Infelizmente nada aqui fizeram, mas com a CIS, em pouco tempo é perceptível o avanço e a melhoria no saneamento básico de nossa querida Itú…
Samuel, de fato, a privatização não é a saída para a melhoria dos serviços públicos. Os empresários só pensam em lucrar às custas da população e depredando os recursos naturais..

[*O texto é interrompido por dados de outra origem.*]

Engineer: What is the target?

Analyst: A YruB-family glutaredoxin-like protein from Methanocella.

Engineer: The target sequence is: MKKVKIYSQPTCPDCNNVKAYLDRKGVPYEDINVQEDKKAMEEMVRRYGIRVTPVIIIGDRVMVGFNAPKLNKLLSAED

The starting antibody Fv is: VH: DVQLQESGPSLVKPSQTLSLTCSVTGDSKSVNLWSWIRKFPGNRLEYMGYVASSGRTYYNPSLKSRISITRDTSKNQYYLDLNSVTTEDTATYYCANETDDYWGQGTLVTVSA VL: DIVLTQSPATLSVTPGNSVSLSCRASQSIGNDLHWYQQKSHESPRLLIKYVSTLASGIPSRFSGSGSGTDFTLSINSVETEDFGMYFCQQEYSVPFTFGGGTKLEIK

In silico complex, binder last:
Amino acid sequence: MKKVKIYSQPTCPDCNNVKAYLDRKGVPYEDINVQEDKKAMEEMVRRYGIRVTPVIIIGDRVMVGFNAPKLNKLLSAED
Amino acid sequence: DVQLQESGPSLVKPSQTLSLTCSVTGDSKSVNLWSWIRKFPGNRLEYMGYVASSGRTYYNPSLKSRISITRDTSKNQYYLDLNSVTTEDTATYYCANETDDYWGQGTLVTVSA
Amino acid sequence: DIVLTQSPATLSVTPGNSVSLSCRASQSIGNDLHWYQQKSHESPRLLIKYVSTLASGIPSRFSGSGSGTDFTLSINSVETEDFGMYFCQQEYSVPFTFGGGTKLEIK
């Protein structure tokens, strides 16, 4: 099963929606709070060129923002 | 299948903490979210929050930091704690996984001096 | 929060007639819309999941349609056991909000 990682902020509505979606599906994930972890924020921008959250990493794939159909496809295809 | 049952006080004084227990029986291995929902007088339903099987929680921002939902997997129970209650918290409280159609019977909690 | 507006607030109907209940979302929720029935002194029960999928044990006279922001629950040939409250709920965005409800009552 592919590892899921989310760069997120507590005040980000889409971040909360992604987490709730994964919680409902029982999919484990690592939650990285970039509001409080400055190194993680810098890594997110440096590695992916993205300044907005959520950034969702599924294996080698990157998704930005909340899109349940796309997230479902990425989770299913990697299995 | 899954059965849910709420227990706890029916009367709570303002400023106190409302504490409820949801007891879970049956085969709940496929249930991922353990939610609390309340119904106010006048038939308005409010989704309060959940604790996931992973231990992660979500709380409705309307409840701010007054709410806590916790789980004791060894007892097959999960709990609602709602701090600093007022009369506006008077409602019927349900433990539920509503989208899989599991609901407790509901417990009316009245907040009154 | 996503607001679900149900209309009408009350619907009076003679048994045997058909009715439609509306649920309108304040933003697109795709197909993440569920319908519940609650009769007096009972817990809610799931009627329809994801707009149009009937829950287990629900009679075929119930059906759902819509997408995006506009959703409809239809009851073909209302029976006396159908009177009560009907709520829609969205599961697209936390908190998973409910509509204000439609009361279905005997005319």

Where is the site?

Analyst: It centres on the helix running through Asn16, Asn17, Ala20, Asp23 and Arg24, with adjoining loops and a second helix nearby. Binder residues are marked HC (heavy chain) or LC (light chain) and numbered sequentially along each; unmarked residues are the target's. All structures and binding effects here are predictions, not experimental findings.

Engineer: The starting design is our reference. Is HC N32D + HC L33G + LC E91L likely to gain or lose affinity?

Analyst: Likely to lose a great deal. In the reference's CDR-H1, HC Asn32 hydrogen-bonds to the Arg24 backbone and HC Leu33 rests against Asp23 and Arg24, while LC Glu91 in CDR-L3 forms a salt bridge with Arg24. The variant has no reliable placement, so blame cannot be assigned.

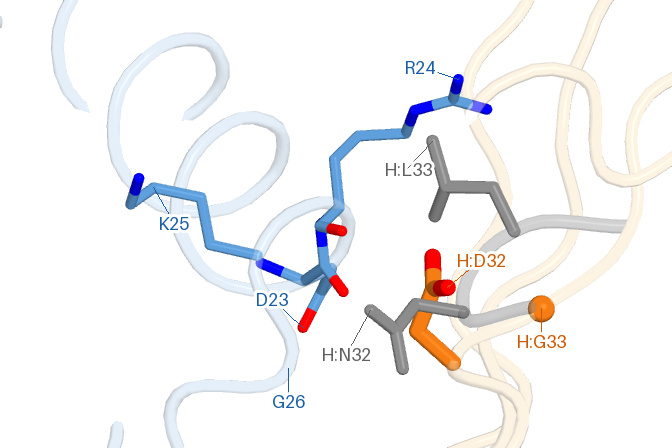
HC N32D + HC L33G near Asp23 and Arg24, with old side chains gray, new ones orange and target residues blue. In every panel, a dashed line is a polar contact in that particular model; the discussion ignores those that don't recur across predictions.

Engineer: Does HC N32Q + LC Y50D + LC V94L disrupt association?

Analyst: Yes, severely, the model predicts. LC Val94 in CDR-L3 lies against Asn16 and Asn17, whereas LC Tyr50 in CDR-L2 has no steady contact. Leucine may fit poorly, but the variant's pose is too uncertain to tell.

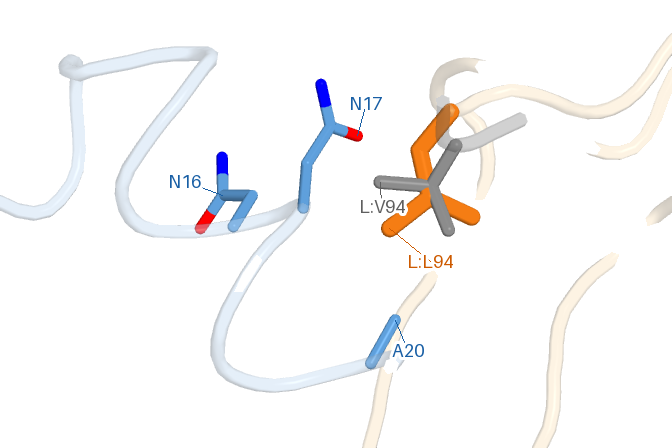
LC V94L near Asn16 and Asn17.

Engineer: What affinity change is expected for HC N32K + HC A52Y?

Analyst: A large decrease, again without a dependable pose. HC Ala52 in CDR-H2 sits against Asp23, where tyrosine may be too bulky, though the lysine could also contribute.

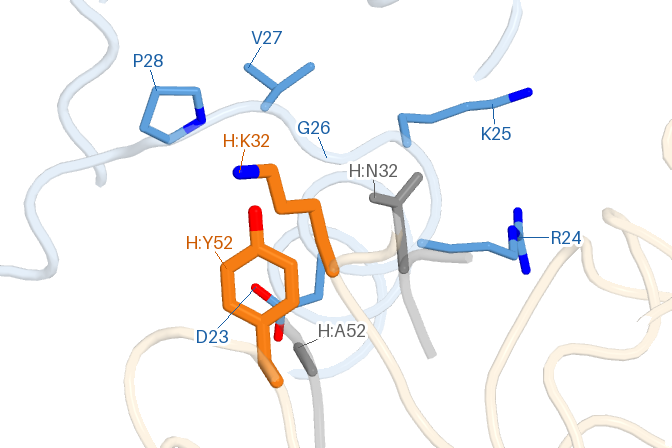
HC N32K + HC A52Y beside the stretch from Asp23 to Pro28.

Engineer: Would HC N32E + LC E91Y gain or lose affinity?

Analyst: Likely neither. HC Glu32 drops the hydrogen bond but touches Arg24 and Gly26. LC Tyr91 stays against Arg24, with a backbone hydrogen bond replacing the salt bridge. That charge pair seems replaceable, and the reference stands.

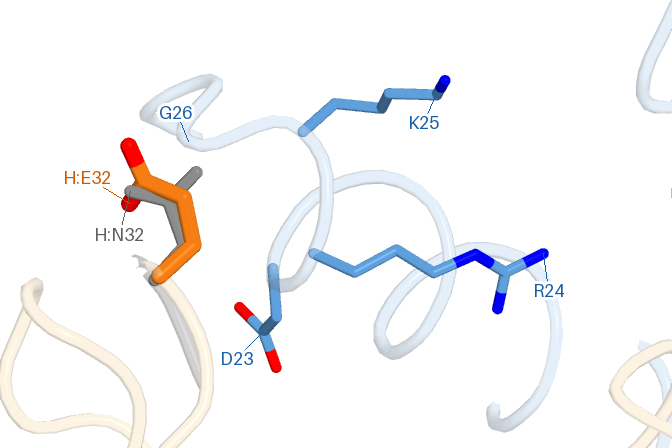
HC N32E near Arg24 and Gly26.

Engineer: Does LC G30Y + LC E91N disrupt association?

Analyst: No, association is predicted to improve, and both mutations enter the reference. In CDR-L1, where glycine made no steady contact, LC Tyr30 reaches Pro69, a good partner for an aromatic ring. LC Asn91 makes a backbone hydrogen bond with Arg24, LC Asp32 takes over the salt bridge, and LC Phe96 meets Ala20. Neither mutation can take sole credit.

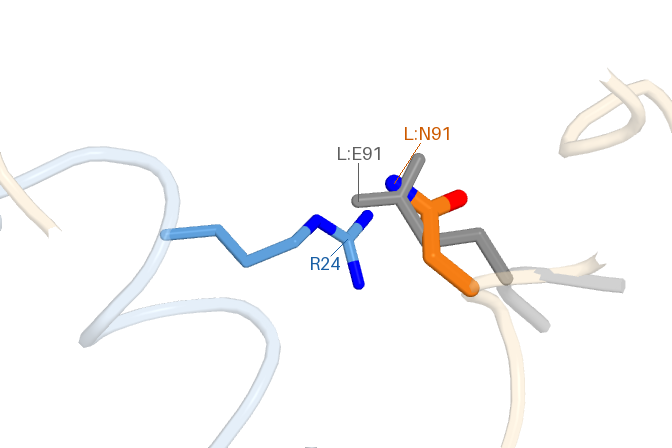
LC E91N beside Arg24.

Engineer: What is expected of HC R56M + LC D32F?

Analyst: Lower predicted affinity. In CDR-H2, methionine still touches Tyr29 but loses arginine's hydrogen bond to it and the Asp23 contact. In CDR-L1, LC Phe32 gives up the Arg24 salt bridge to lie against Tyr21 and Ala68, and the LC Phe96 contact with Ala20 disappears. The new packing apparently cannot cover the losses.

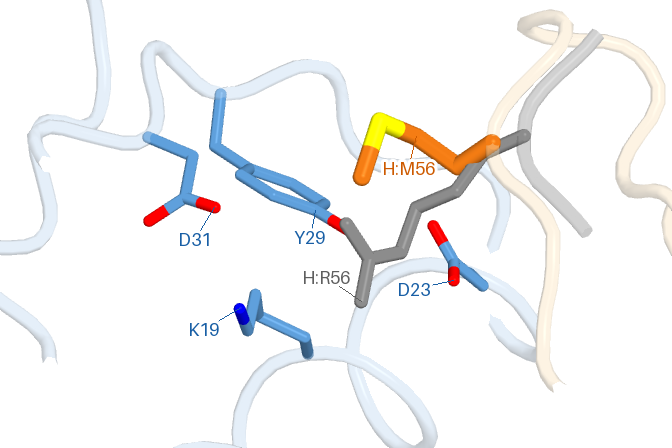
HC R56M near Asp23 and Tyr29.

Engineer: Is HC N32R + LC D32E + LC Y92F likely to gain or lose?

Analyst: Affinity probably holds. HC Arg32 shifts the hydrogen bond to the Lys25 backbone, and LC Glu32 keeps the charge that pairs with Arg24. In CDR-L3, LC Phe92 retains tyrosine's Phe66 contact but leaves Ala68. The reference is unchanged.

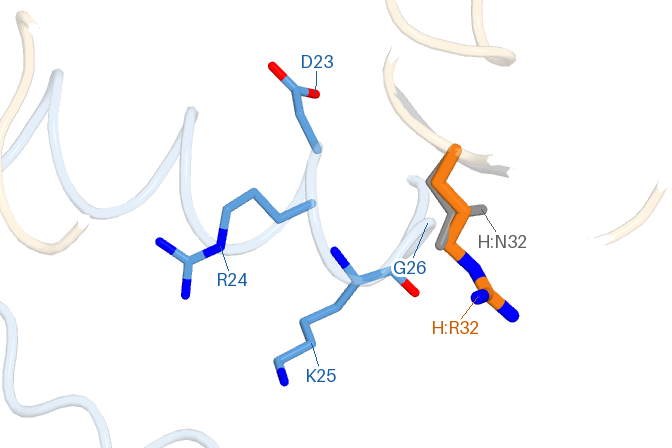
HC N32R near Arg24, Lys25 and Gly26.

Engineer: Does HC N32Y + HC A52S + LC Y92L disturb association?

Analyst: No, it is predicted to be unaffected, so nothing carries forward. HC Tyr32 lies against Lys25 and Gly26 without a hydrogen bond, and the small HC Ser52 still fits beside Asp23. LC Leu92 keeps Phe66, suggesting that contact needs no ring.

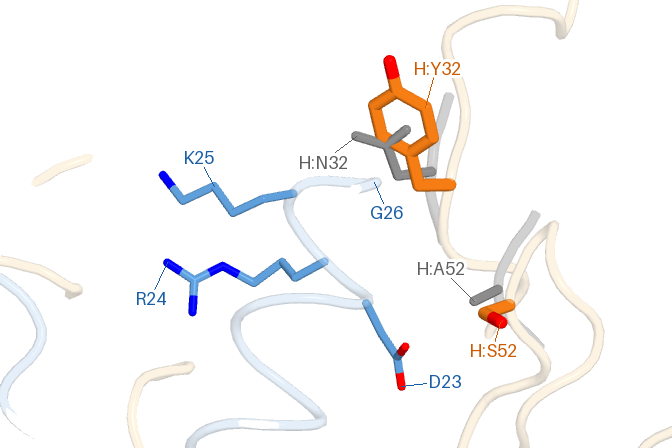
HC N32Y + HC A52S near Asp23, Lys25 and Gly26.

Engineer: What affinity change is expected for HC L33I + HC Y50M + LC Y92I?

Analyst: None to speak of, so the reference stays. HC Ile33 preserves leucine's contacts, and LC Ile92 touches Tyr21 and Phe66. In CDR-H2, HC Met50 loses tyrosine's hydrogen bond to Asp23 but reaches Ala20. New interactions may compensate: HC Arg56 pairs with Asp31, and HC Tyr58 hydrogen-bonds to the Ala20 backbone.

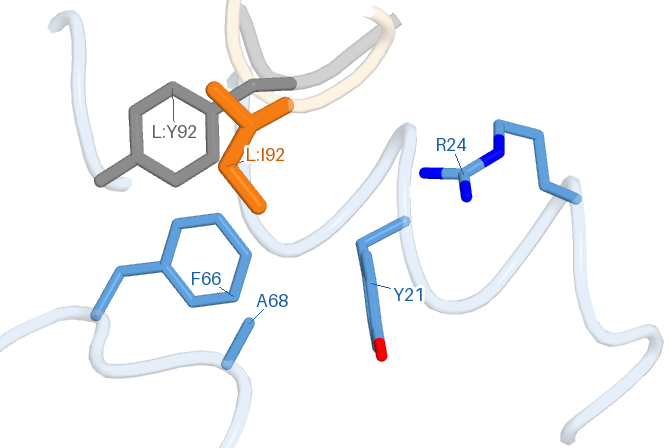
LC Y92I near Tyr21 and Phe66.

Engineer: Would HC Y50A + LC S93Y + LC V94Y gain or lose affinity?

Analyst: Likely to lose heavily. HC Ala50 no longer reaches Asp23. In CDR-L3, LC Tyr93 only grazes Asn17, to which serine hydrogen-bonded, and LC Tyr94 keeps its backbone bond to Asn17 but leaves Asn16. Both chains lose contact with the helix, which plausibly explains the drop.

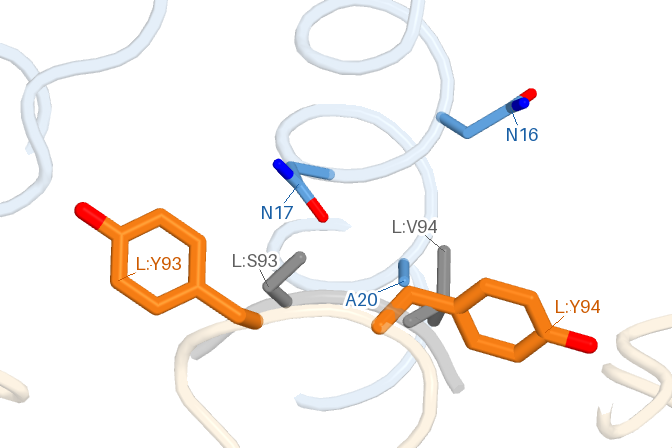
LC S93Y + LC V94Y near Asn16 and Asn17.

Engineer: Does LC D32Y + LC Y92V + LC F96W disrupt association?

Que jornalista mal informado e tendencioso. Em Itú as autoridades municipais primeiro foram sucateando o SAAE de propósito ao longo dos anos pra depois vir com a soluçao de privatizar o serviço. A empresa que venceu a licitação investiu dinheiro modernizando as ETAs que estavam sucateadas e investindo dinheiro pra melhorar o sistema, eu tenho um colega que trabalhou no tratamento de agua quando o serviço ainda era público e continuou la quando foi privatizado. A empresa que tinha assumido o SAAE melhorou e muito a eficiência das ETAs, alem de eliminar um monte de parasitas comissionados que só sugavam dinheiro publico sem trabalhar. Foi a prefeitura de Itú que agiu de má fé acionando na justiça a empresa sendo que esta fez tudo de acordo como contrato, no final das contas a prefeitura de Itu ganhou de volta o SAAE todo modernizado sem ter feito nenhum centavo de planejamento e investimento.
Isso é bem grave mesmo. Mostre aqui com dados reais essas inconformidades companheiro. Vamos tornar a informação mais verdadeira possível.
Caro Eliezer, parece que tem razão que a prefeitura sucateou o SAAE com o propósito de privatizar,. É isso mesmo que os governos fazem. É a velha tática de oferecer dificuldade para colher facilidade.
Mas, o problema de Itu não foi falta de eficiência das ETAs, mas sim, os parasitas privados que substituíram os parasitas comissionados.
Não tinha água para as ETAs tratarem, faltou investimento em mananciais (reservação, represamento de rios, perfuração de poços, por exemplo), bem como, a redução das perdas. Tudo isso, custa dinheiro e o retorno é de longo prazo. Por isso, o setor privado só faz se for com recursos públicos!